Péju doesn’t simply condemn Frink, though. He does a very nice job of showing us Frink’s disorder and how it influenced him. He was a sad child who got nothing but scorn from his father and wishi-washiness from his mother. Doris, his first wife, simply decides his direction in life, and although it’s clear he might simply drift if she doesn’t do it for him, it’s still not his choice. Angelica comes onto him extremely strongly, and Frink, as we’ve seen with Doris, doesn’t know how to handle an aggressive woman. Even when he finds some measure of peace, his undiagnosed illness torments him, and his life ends rather sadly. There’s a tragic inevitability to Frink’s life – he obviously couldn’t handle the real world, yet he had no outlet for his desires, as his artistic talent was drummed out of him at an early age. Frink might not do better today, but at least we know a bit more about the brain today than we did a hundred years ago. Péju doesn’t really condemn the times or Freud, simply show that someone like Frink – and even someone like Angelica, who’s not quite as bad off as Frink is – was beyond the comprehension of the people of the era. Such is life.

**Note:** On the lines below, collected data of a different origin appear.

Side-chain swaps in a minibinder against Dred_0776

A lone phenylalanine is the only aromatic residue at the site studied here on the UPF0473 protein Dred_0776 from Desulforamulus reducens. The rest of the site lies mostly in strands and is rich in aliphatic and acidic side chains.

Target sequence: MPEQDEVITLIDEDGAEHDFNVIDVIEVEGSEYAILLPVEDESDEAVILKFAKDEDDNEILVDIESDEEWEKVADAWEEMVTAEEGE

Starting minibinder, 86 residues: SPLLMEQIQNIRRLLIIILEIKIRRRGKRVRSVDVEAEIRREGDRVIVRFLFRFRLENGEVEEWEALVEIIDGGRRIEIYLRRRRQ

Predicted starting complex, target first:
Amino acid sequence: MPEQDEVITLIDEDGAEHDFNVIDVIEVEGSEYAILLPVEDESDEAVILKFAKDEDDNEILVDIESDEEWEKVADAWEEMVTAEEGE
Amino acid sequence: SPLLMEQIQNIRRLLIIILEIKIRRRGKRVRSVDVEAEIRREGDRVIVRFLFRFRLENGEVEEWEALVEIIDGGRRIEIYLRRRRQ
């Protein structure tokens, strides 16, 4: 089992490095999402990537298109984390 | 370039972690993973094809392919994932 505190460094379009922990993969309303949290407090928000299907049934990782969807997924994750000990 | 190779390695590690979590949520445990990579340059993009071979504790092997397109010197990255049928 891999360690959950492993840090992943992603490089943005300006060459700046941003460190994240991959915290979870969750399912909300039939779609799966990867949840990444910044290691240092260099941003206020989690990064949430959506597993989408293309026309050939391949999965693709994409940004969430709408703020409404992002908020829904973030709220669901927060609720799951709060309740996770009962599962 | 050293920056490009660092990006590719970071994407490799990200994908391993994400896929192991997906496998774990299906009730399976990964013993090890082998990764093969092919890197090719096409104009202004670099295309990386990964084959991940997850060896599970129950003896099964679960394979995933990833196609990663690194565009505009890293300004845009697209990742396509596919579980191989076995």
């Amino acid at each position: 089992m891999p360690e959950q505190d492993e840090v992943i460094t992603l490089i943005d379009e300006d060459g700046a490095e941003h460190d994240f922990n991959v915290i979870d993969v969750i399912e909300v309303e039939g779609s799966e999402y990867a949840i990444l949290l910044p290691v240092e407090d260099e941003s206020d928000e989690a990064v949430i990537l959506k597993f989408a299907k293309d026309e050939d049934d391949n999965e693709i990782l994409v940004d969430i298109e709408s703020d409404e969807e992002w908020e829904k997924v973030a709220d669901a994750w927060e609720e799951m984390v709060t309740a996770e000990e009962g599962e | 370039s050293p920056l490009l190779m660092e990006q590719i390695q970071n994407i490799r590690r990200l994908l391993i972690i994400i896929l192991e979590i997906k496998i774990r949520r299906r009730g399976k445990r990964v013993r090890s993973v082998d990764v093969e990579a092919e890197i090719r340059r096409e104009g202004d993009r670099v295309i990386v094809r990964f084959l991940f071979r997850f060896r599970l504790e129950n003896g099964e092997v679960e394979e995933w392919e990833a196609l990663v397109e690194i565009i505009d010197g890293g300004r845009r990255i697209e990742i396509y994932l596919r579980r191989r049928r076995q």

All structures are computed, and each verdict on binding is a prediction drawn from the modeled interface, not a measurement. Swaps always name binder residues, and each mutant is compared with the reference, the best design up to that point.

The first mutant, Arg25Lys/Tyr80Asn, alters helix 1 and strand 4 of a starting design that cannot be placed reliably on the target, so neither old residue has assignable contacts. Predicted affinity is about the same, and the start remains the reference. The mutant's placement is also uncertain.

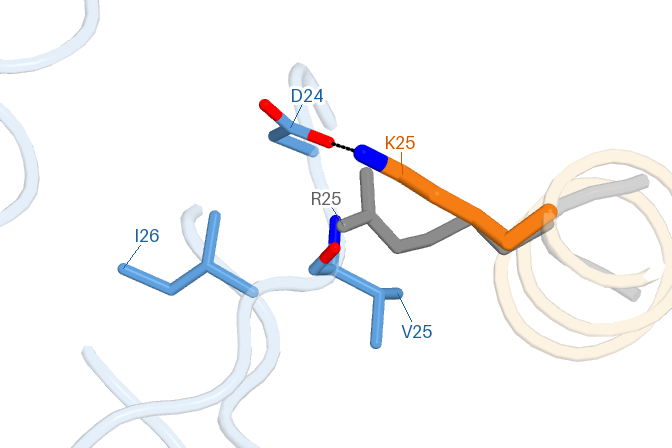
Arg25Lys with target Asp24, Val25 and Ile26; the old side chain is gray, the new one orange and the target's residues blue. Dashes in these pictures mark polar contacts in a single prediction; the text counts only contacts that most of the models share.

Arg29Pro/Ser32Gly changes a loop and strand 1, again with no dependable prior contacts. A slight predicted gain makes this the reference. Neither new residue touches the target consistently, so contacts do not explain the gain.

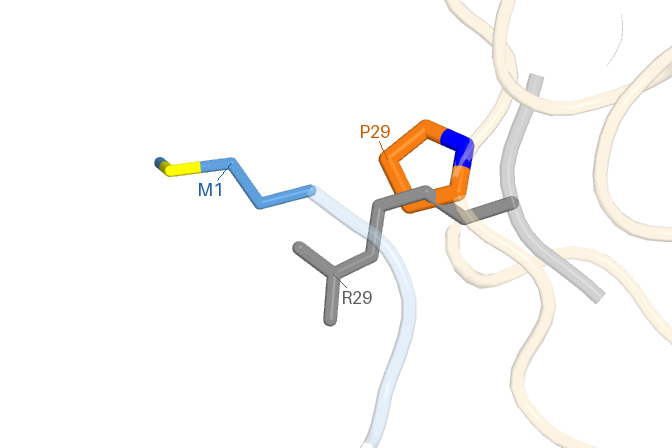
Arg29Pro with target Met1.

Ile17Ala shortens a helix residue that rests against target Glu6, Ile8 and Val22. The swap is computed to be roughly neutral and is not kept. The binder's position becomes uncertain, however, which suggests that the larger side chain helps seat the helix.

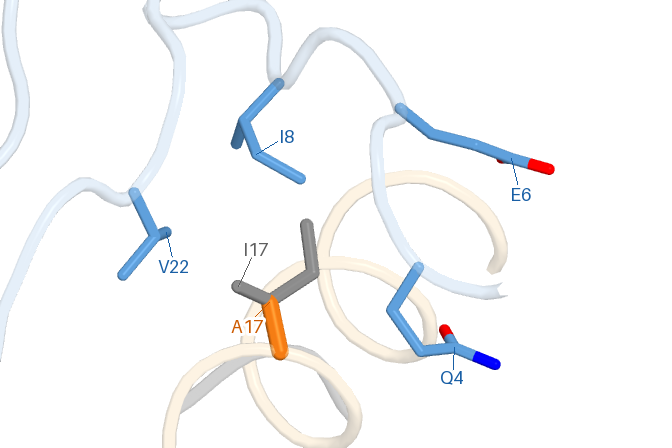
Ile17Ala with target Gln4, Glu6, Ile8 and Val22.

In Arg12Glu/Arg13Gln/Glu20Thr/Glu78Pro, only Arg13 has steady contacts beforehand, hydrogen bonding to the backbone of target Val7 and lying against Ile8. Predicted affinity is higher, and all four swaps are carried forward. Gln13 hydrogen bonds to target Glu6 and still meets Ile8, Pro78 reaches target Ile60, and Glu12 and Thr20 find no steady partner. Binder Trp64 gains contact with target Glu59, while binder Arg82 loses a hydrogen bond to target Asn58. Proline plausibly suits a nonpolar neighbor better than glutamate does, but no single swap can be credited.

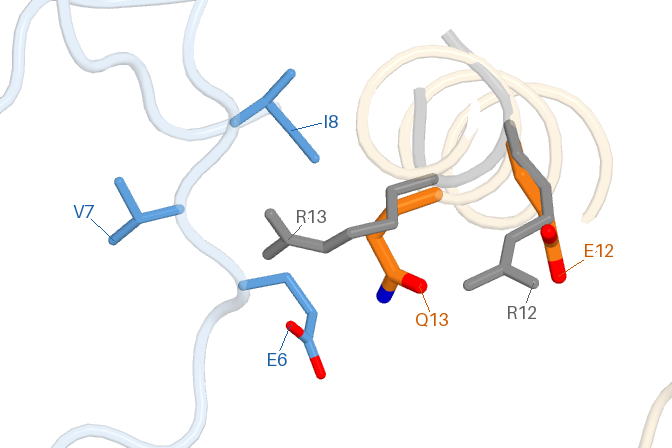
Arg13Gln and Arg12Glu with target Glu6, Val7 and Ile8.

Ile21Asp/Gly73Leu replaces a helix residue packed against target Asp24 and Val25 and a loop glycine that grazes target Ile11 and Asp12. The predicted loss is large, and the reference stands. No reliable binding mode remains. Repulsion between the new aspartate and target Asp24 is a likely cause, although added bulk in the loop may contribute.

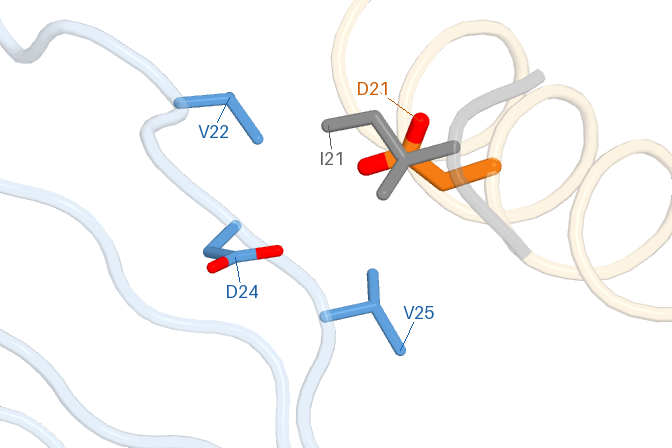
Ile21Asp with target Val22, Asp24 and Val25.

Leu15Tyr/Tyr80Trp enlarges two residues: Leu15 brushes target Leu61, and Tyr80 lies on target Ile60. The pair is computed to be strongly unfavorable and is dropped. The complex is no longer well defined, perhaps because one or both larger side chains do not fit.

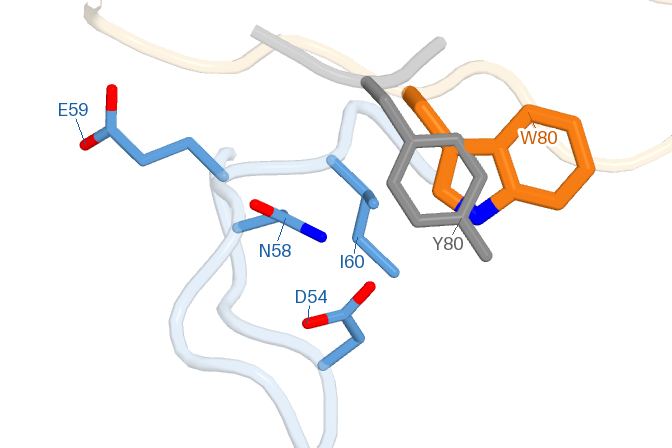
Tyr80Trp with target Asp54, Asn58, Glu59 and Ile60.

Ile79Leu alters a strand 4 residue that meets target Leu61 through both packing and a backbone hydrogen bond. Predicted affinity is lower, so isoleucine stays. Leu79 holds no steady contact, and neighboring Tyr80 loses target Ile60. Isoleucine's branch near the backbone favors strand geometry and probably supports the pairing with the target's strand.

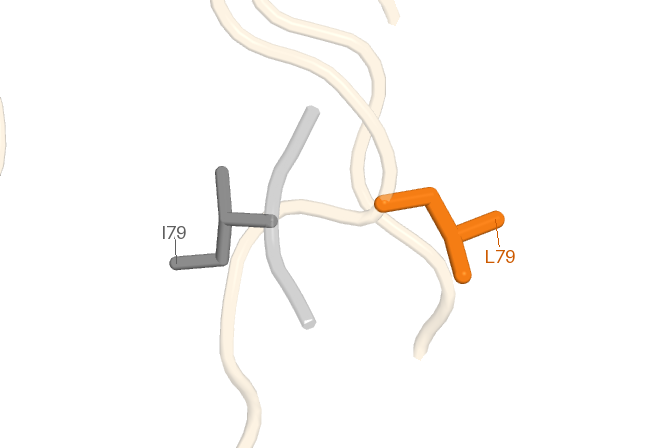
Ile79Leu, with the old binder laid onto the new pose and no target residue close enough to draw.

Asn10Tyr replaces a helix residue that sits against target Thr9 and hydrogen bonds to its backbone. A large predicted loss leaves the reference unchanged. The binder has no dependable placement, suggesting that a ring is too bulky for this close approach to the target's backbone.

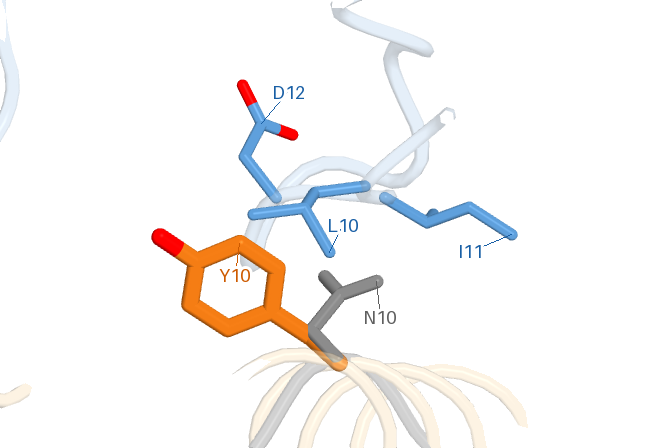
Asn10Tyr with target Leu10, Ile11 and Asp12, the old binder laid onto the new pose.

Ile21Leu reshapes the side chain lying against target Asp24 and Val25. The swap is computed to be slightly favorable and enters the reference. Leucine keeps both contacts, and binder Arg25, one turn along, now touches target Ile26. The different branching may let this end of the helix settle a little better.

Richerand’s art is terrific, giving us a nice sense of the time period and the turmoil in Frink’s soul. He has a delicate line that’s very precise, one he can soften just a bit to add a bit of nuance to the drawings, and he has to create a lot of different characters, both real and imagined, and he does a very good job with it. When Freud comes to New York, there’s a marvelous sense of the grandeur of the place, so unlike Vienna, but also the chaos of it all, which bothers Freud. When Frink visits Europe, Richerand does an excellent job having the long history of the place bear down on him, almost to the point of suffocation. When Frink goes out West or into the wilderness, Richerand opens up the vistas more and gives us a good sense of why Frink would gravitate toward those places. He also does an excellent job showing how Frink sees the world, with people blending together, monsters crawling through windows, Egpytian deities speaking to him, and other odd things that make his world far scarier than those around him can understand. Richerand uses thick inks in many places to add weight to his thin lines, but he also does it because often he doesn’t erase pencil lines, so they show up as “ghost” images, almost, adding to the unreality of Frink’s visions. His grayscale work is superb, too, adding some heft to the drawings and making it less of Freud’s black-and-white world and more of Frink’s morally ambiguous world. Even some of his “regular” people are scary – he draws both Frink’s father and Angelica’s husband as slightly unreal monsters, as Frink probably perceives them, making their objections to his line of work more sinister. It’s a really beautiful book.
This is a good comic, although at times it does feel like a simple recitation of events and at other times it feels like Péju skips over some important stuff. It’s a bit unwieldy, therefore, but it’s still a gripping read, wonderfully drawn. Give it a look!